Lemma describing the behaviour of pseudo-orbits near a hyperbolic invariant set

In the theory of dynamical systems, the shadowing lemma is a lemma describing the behaviour of pseudo-orbits near a hyperbolic invariant set. Informally, the theory states that every pseudo-orbit (which one can think of as a numerically computed trajectory with rounding errors on every step) stays uniformly close to some true trajectory (with slightly altered initial position)—in other words, a pseudo-trajectory is "shadowed" by a true one. This suggests that numerical solutions can be trusted to represent the orbits of the dynamical system. However, caution should be exercised as some shadowing trajectories may not always be physically realizable.

== Formal statement ==
Given a map f : X → X of a metric space (X, d) to itself, define a ε-pseudo-orbit (or ε-orbit) as a sequence $(x_n)$ of points such that $x_{n+1}$ belongs to a ε-neighborhood of $f(x_n)$.
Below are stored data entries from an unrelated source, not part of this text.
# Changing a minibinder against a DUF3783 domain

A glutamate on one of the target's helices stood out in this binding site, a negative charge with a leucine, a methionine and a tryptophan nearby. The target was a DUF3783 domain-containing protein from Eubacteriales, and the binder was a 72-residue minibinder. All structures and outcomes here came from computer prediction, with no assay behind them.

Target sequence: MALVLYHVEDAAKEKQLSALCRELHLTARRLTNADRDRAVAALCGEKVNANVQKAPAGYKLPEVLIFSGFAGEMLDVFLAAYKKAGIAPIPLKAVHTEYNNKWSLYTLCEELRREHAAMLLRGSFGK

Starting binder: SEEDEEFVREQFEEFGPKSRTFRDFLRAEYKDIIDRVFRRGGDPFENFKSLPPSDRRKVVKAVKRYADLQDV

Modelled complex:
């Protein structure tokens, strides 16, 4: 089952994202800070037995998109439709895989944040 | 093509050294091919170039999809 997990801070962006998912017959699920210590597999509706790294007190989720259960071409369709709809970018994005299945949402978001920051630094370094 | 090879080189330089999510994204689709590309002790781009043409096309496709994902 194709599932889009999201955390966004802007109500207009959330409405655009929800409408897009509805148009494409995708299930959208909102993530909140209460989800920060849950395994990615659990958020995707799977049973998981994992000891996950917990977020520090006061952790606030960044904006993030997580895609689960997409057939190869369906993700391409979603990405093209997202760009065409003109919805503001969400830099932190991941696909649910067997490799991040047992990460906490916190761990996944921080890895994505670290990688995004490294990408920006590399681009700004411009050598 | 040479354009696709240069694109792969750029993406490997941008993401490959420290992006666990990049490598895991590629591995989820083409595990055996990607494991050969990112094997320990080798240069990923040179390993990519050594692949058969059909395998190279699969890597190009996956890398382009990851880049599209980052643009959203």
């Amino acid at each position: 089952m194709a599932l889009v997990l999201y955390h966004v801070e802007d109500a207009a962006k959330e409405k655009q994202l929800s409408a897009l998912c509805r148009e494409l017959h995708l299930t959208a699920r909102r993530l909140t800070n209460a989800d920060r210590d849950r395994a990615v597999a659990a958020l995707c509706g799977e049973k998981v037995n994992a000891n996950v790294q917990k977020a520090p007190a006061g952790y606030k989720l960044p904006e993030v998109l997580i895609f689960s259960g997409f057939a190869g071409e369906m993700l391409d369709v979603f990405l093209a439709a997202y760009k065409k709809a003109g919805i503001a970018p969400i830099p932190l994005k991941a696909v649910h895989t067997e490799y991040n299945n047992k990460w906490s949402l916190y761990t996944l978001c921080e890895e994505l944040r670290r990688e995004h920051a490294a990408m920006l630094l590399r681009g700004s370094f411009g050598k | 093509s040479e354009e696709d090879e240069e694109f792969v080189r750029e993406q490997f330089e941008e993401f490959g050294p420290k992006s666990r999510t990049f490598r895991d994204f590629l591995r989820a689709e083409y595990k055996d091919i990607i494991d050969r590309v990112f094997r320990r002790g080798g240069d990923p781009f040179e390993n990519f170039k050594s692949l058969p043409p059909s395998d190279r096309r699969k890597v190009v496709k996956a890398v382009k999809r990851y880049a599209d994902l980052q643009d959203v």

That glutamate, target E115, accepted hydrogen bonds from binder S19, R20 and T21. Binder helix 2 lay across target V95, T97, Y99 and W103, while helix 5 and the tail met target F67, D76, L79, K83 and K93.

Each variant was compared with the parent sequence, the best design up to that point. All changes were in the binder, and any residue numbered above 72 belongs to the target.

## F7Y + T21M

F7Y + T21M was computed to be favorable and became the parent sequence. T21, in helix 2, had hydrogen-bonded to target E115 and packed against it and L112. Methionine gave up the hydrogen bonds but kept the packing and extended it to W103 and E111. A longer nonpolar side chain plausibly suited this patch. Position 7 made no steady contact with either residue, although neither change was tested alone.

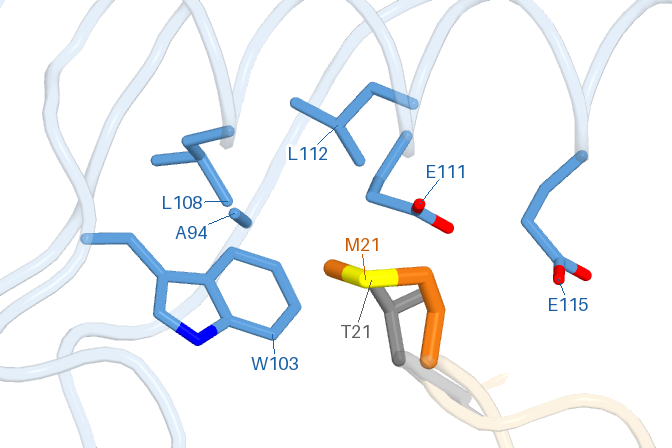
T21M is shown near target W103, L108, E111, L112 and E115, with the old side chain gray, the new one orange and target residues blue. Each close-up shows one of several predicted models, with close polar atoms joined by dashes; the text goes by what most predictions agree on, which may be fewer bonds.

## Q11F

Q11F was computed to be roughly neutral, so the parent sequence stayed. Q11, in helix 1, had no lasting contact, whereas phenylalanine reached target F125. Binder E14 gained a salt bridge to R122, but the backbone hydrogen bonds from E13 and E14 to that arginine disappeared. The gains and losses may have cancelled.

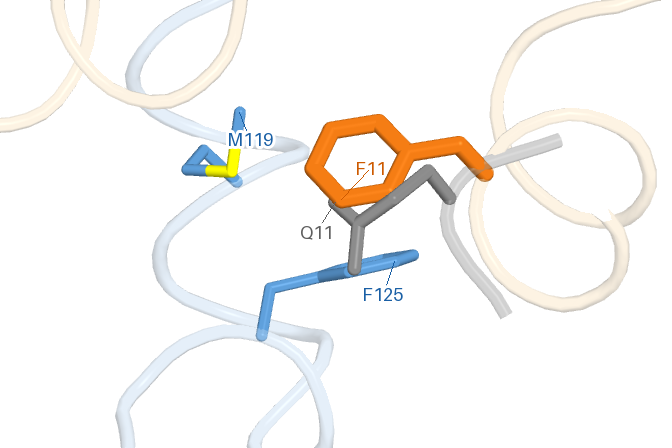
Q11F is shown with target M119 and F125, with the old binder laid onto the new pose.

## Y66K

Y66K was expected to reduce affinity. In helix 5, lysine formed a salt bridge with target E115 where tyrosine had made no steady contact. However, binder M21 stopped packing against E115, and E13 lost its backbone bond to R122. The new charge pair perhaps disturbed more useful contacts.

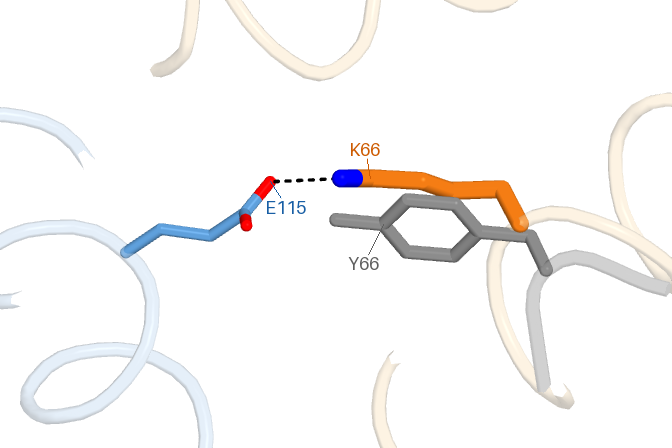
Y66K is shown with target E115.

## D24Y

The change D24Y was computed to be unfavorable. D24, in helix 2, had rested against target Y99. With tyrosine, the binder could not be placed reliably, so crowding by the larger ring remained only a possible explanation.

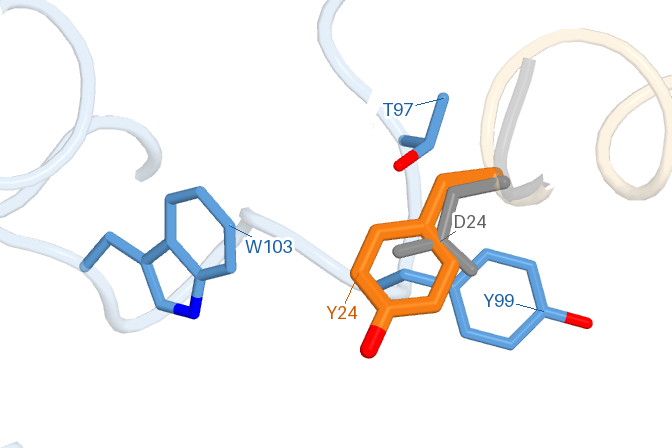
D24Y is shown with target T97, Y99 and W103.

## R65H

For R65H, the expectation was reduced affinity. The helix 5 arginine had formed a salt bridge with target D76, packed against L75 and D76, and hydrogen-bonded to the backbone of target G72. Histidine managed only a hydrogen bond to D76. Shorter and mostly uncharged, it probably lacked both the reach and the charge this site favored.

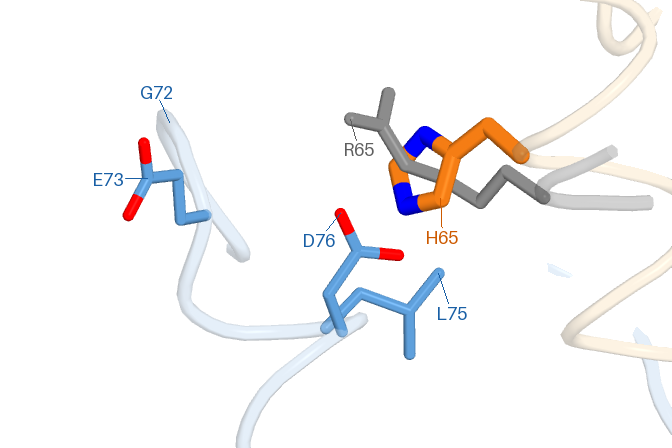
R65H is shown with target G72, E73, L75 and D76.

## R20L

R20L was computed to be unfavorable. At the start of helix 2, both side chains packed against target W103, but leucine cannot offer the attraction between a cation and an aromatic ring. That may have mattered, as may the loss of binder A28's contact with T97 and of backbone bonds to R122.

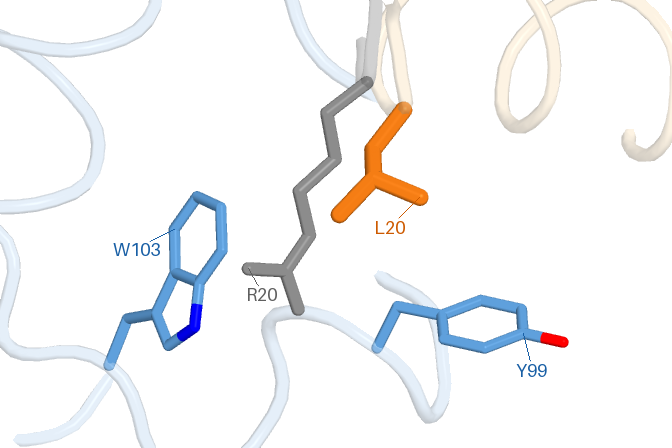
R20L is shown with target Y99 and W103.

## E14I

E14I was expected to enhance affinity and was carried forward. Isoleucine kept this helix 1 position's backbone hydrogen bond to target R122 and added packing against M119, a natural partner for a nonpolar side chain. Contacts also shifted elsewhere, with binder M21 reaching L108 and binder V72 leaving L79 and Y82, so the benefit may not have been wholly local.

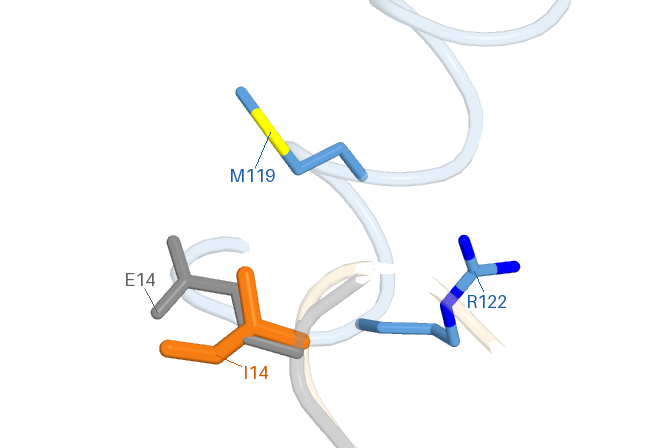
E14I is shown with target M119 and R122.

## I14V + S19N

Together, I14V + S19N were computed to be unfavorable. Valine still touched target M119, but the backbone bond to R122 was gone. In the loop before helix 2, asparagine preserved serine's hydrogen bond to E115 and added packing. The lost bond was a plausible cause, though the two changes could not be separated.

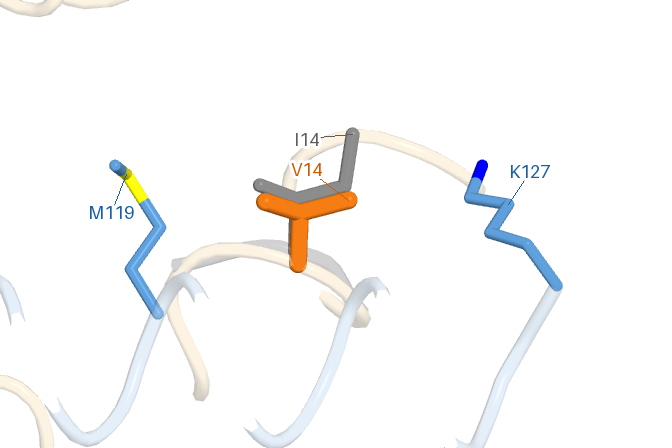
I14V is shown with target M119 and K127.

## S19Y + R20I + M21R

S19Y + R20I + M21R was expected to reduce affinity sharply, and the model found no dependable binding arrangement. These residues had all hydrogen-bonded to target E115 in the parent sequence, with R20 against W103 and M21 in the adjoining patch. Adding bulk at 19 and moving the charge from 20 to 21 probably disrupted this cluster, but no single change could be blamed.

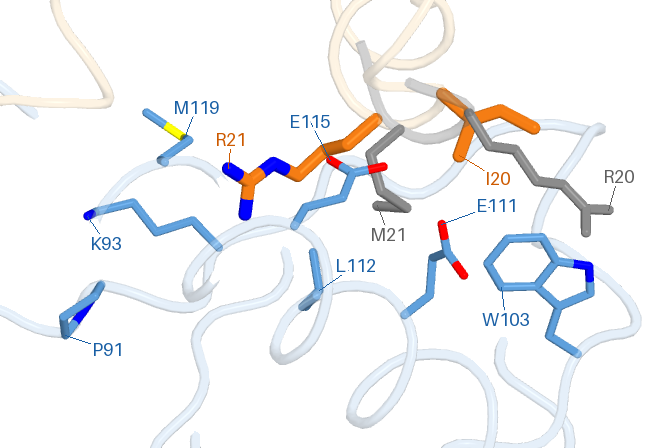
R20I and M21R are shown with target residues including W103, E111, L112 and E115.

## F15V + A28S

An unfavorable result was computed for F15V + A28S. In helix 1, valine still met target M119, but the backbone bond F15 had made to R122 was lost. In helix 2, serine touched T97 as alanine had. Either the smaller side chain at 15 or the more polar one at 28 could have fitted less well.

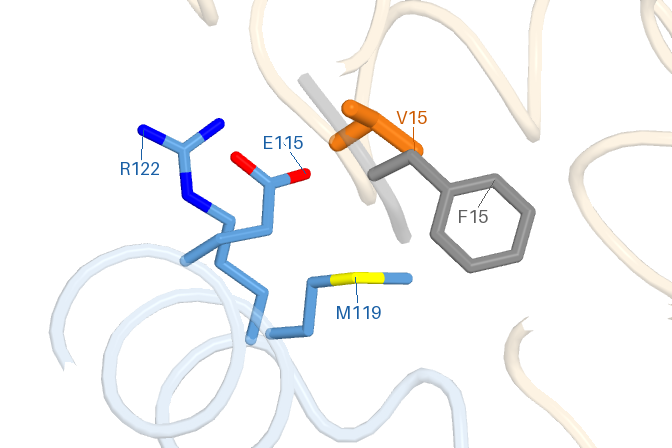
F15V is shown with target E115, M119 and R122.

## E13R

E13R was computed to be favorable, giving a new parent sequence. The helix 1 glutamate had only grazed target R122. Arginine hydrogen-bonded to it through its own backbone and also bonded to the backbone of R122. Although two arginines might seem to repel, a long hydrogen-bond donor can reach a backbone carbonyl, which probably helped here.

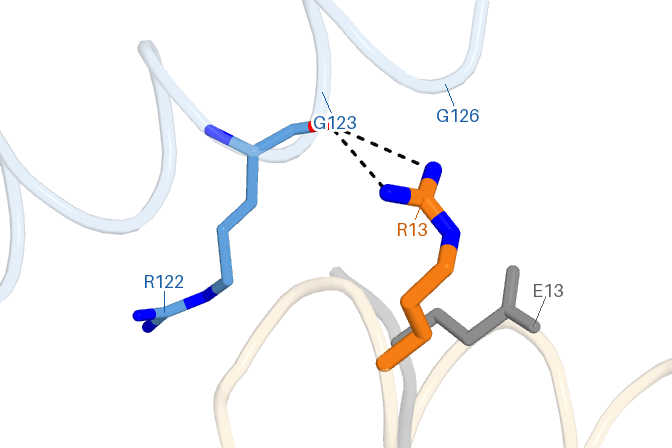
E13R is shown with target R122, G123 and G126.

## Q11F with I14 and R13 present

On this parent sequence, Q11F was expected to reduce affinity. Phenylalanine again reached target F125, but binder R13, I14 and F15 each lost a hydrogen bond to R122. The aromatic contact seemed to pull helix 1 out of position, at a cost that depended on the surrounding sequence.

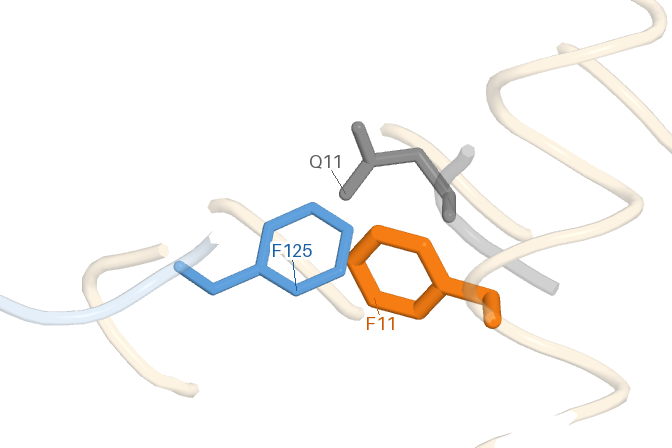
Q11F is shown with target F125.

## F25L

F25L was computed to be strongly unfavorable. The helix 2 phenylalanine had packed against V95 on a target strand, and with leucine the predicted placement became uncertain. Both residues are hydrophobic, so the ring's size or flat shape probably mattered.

Then, near a hyperbolic invariant set, the following statement holds:
Let Λ be a hyperbolic invariant set of a diffeomorphism f. There exists a neighborhood U of Λ with the following property: for any δ > 0 there exists ε > 0, such that any (finite or infinite) ε-pseudo-orbit that stays in U also stays in a δ-neighborhood of some true orbit.
$\forall (x_n),\, x_n\in U, \, d(x_{n+1},f(x_n))<\varepsilon \quad \exists (y_n), \, \, y_{n+1}=f(y_n),\quad \text{such that} \,\, \forall n \,\, x_n\in U_{\delta}(y_n).$

==Popular culture==
In Men at Arms (1993), a novel by Terry Pratchett, the "Shadowing Lemma" appears as a fictional creature that "exists in only two dimensions and eats mathematicians." In the same passage, Pratchett also references the "quantum weather butterfly," a nod to the butterfly effect and chaos theory.